Throughout the episode, it is quite clearly suggested that Edith Keeler was "supposed" to die before World War II -- i.e., that she would die before WWII if no one from the 23rd century did intervene -- and that McCoy saved her, which lead to a disaster in WWII. Therefore, Kirk and Spock had to prevent him from doing so. But what actually happens then is that the car accident that kills Edith Keeler apparently only happens because of the presence of Kirk, Spock, and McCoy (Keeler crosses the street again only because she sees them). Therefore, without the presence of anyone from the 23rd century, she would probably not have died in that accident. This apparently contradicts what had been suggested throughout the previous course of the episode.
Is there any convincing solution that is in line with the story of the episode?
Yeah, right, at about 32 minutes of the episode, Spock says that she died from a car accident in that same year (1930).

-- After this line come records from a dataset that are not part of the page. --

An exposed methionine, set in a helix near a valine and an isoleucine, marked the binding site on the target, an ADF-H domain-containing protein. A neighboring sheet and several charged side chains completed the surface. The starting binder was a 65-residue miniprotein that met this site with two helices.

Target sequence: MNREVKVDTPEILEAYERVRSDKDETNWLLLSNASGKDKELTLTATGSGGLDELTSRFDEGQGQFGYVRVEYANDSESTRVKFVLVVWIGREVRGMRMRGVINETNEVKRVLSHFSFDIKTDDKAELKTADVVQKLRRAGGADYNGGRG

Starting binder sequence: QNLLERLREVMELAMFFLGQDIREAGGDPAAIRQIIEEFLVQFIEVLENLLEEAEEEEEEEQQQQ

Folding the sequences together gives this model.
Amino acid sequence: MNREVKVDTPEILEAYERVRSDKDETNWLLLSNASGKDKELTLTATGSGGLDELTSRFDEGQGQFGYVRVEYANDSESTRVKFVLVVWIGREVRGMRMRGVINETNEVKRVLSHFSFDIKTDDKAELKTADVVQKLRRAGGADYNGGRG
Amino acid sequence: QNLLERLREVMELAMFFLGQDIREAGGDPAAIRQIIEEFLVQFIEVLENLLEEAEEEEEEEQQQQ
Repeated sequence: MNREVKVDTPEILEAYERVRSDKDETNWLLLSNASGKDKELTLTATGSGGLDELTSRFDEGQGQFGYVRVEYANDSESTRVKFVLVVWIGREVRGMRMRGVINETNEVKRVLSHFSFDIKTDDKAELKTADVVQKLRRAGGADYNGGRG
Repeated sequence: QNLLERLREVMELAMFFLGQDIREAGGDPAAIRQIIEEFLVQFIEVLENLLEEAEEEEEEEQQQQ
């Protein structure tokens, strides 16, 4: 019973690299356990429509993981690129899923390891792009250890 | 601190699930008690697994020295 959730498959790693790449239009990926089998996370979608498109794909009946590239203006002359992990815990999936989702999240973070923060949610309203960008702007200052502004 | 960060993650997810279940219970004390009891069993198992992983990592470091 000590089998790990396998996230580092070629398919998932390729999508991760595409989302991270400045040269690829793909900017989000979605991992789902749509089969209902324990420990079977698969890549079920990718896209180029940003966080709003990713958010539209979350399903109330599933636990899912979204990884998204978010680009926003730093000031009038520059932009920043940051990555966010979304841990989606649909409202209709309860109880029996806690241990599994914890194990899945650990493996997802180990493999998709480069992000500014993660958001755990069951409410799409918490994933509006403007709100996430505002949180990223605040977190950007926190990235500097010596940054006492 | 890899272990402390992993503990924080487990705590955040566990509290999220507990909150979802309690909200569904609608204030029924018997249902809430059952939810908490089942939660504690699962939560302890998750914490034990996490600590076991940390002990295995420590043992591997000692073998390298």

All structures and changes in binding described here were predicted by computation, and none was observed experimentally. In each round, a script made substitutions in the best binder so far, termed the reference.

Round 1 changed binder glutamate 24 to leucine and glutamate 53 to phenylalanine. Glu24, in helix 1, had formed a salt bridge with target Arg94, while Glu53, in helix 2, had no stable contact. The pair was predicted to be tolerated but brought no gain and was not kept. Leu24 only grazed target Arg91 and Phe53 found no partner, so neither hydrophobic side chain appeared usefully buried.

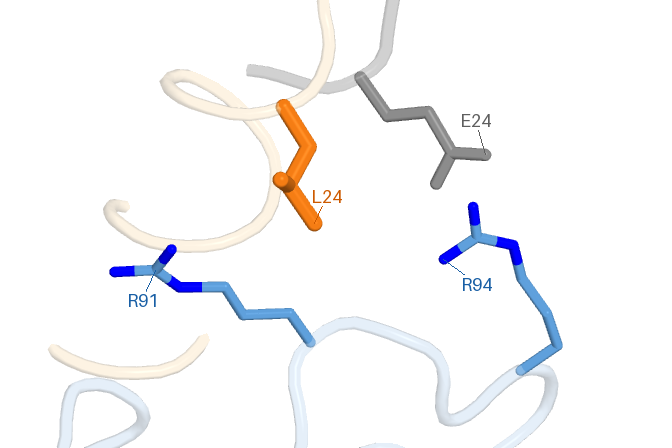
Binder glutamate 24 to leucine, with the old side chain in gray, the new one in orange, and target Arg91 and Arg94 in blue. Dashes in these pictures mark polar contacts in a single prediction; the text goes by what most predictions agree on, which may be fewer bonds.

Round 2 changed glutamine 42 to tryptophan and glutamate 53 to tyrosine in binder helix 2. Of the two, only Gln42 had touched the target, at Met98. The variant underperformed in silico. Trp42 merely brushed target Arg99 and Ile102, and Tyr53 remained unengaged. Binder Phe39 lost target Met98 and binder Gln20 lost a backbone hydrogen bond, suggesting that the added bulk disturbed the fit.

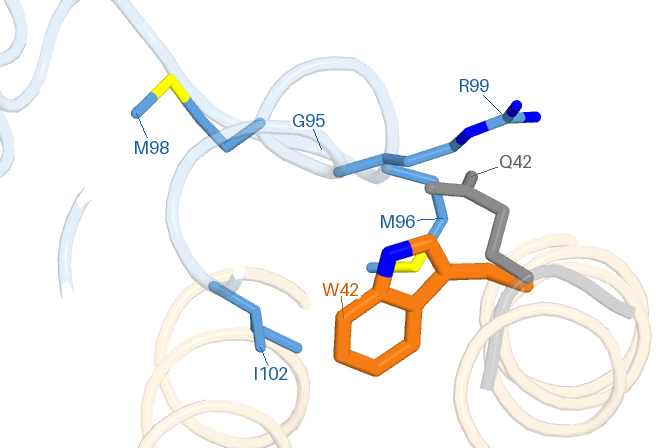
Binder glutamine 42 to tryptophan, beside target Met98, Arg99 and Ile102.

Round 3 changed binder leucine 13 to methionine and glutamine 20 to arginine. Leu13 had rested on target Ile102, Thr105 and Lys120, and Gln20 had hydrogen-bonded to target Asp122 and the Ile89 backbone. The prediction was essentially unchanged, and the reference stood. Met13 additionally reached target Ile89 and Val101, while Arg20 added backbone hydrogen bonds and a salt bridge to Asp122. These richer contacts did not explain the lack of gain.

Keeler dies in a car accident. She doesn't die breaking her neck while climbing stairs.
Excellent points, especially on that statement by the GOF! Whatever the author's original intentions might have been, the episode eventually produced comes across to me as a classic predestination paradox. In fact I suspect that the GOF is itself the result of such temporal shenanigans, which it seems to confirm with this statement to Kirk:How do you know there even was an original time stream in which Kirk, Spock, and McCoy did not travel back in time?
This is a time-travel episode. There is a time machine in it. Maybe no timeline is free from interference by its usage.
And the end, the Guardian says, "All is as it was before." If one takes that literally, then it means that in the original timeline they were to interfere in the past, just as they did.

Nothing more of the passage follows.